The proclamation of his physical masculinity is not the sole example of
Mr. Modi’s authoritarianism. Like all political bullies he despises free
speech and artistic creativity — thus he has banned books and films he
thinks Gujaratis should not read or watch (characteristically, without
reading or viewing these books and films himself). He has harassed
independent-minded writers, intellectuals and artists (leading to the
veritable destruction of India’s greatest school of art, in Vadodara).

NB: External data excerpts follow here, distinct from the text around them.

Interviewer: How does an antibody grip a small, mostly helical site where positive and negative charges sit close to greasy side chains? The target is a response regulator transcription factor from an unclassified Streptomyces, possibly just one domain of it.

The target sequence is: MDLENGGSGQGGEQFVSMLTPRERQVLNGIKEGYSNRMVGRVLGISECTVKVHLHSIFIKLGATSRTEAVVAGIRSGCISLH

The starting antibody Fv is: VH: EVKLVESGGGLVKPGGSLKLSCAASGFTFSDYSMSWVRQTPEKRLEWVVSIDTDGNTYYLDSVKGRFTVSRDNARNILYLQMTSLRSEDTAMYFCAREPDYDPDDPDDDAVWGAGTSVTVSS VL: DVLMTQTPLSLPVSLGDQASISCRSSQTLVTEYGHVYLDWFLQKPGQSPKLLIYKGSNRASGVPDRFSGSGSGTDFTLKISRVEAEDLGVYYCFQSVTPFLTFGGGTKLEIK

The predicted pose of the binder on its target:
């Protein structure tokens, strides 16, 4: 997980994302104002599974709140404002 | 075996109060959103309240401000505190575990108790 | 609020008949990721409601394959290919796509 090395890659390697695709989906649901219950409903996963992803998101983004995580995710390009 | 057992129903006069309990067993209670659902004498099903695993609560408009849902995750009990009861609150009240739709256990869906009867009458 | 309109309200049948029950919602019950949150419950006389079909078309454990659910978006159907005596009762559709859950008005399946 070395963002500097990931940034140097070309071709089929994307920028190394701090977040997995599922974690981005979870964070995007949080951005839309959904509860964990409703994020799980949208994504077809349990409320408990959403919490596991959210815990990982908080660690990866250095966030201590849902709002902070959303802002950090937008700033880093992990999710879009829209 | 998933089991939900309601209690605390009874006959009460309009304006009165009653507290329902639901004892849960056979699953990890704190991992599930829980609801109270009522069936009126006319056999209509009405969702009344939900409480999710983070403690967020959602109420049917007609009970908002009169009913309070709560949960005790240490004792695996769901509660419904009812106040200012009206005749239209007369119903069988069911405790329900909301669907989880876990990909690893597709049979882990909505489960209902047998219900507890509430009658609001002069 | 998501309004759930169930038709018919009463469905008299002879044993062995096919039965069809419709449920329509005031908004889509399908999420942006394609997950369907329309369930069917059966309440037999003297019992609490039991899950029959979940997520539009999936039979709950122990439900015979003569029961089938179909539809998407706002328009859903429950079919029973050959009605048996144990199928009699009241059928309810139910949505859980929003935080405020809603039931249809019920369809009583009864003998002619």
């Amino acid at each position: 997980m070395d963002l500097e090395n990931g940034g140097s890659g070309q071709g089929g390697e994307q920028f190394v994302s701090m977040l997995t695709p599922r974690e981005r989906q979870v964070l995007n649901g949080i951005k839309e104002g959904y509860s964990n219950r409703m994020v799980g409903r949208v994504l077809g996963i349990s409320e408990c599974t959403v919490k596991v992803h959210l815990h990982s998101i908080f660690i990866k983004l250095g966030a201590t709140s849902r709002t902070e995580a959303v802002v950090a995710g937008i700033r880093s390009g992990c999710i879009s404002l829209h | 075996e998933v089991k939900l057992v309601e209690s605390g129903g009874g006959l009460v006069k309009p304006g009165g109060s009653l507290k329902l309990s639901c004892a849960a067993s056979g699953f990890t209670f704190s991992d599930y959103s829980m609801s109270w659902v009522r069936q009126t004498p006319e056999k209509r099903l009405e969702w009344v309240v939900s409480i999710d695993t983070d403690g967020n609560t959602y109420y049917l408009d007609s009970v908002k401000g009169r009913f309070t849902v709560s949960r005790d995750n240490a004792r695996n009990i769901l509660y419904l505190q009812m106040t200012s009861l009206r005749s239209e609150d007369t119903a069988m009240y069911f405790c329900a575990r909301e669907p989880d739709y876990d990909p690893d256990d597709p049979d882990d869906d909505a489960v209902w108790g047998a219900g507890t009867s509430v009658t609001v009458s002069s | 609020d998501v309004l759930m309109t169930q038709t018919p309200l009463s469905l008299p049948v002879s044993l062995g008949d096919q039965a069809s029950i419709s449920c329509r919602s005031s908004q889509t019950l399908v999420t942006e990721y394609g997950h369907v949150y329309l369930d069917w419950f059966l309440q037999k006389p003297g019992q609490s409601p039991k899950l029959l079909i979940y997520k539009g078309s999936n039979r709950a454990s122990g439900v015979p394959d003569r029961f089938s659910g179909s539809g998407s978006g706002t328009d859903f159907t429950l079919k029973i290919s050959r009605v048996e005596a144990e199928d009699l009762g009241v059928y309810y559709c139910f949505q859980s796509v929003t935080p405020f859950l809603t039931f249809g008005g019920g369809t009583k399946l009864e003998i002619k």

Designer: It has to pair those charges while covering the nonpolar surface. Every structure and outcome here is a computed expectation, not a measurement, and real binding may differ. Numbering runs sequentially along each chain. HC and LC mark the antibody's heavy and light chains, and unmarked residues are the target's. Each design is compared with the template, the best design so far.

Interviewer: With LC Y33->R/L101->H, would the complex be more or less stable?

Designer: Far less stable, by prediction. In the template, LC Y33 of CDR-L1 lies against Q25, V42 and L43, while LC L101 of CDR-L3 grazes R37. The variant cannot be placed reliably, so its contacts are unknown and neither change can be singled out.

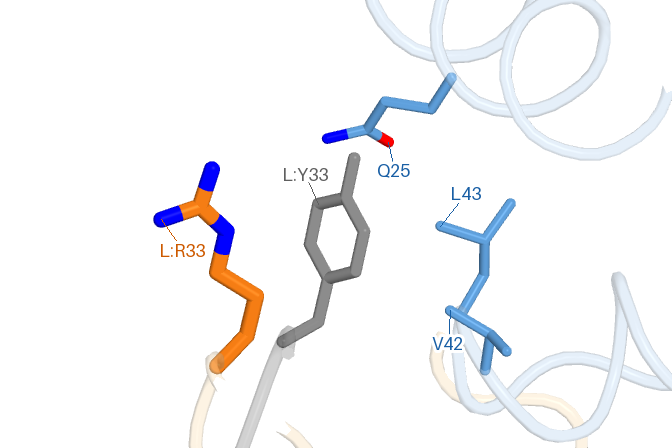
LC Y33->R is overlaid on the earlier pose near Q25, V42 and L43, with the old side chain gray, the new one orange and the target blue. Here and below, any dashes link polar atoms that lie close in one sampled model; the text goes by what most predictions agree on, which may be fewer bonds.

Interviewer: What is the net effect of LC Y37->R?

His refusal to the spontaneous offer of a skull cap during his so-called
‘Sadbhavana Yatra,’ while read as an example of his congenital
communalism, could also be seen as illustrating his congenital
arrogance.
The most revealing public display of Mr. Modi’s character, however, may
have been a yoga camp he once held for the IAS officers of his State.
They all lined up in front of him — DMs, DCs, Secretaries,
Under-Secretaries, of various sizes, shapes, ages, and genders — and
followed the exercise routine he had laid down for them. Utthak-baithak, utthak-baithak, 10 or perhaps 20 times, before a diverting Surya Namaskar was thrown in by the Master.
I do not know whether that yoga camp was held again (it was supposed to
be an annual show), and do not know either how Mr. Modi appears to these
IAS officers when they confront him one-on-one. But that the event was
held, and that the Chief Minister’s office sought proudly to broadcast
it to the world, tells us rather more than we would rather wish to know
about this man who wishes to rule India.
To be sure, Mr. Modi is not the only authoritarian around in Indian
politics. Mamata Banerjee, J. Jayalalithaa, and Mayawati (when she is
Chief Minister) also run their States in a somewhat overbearing manner.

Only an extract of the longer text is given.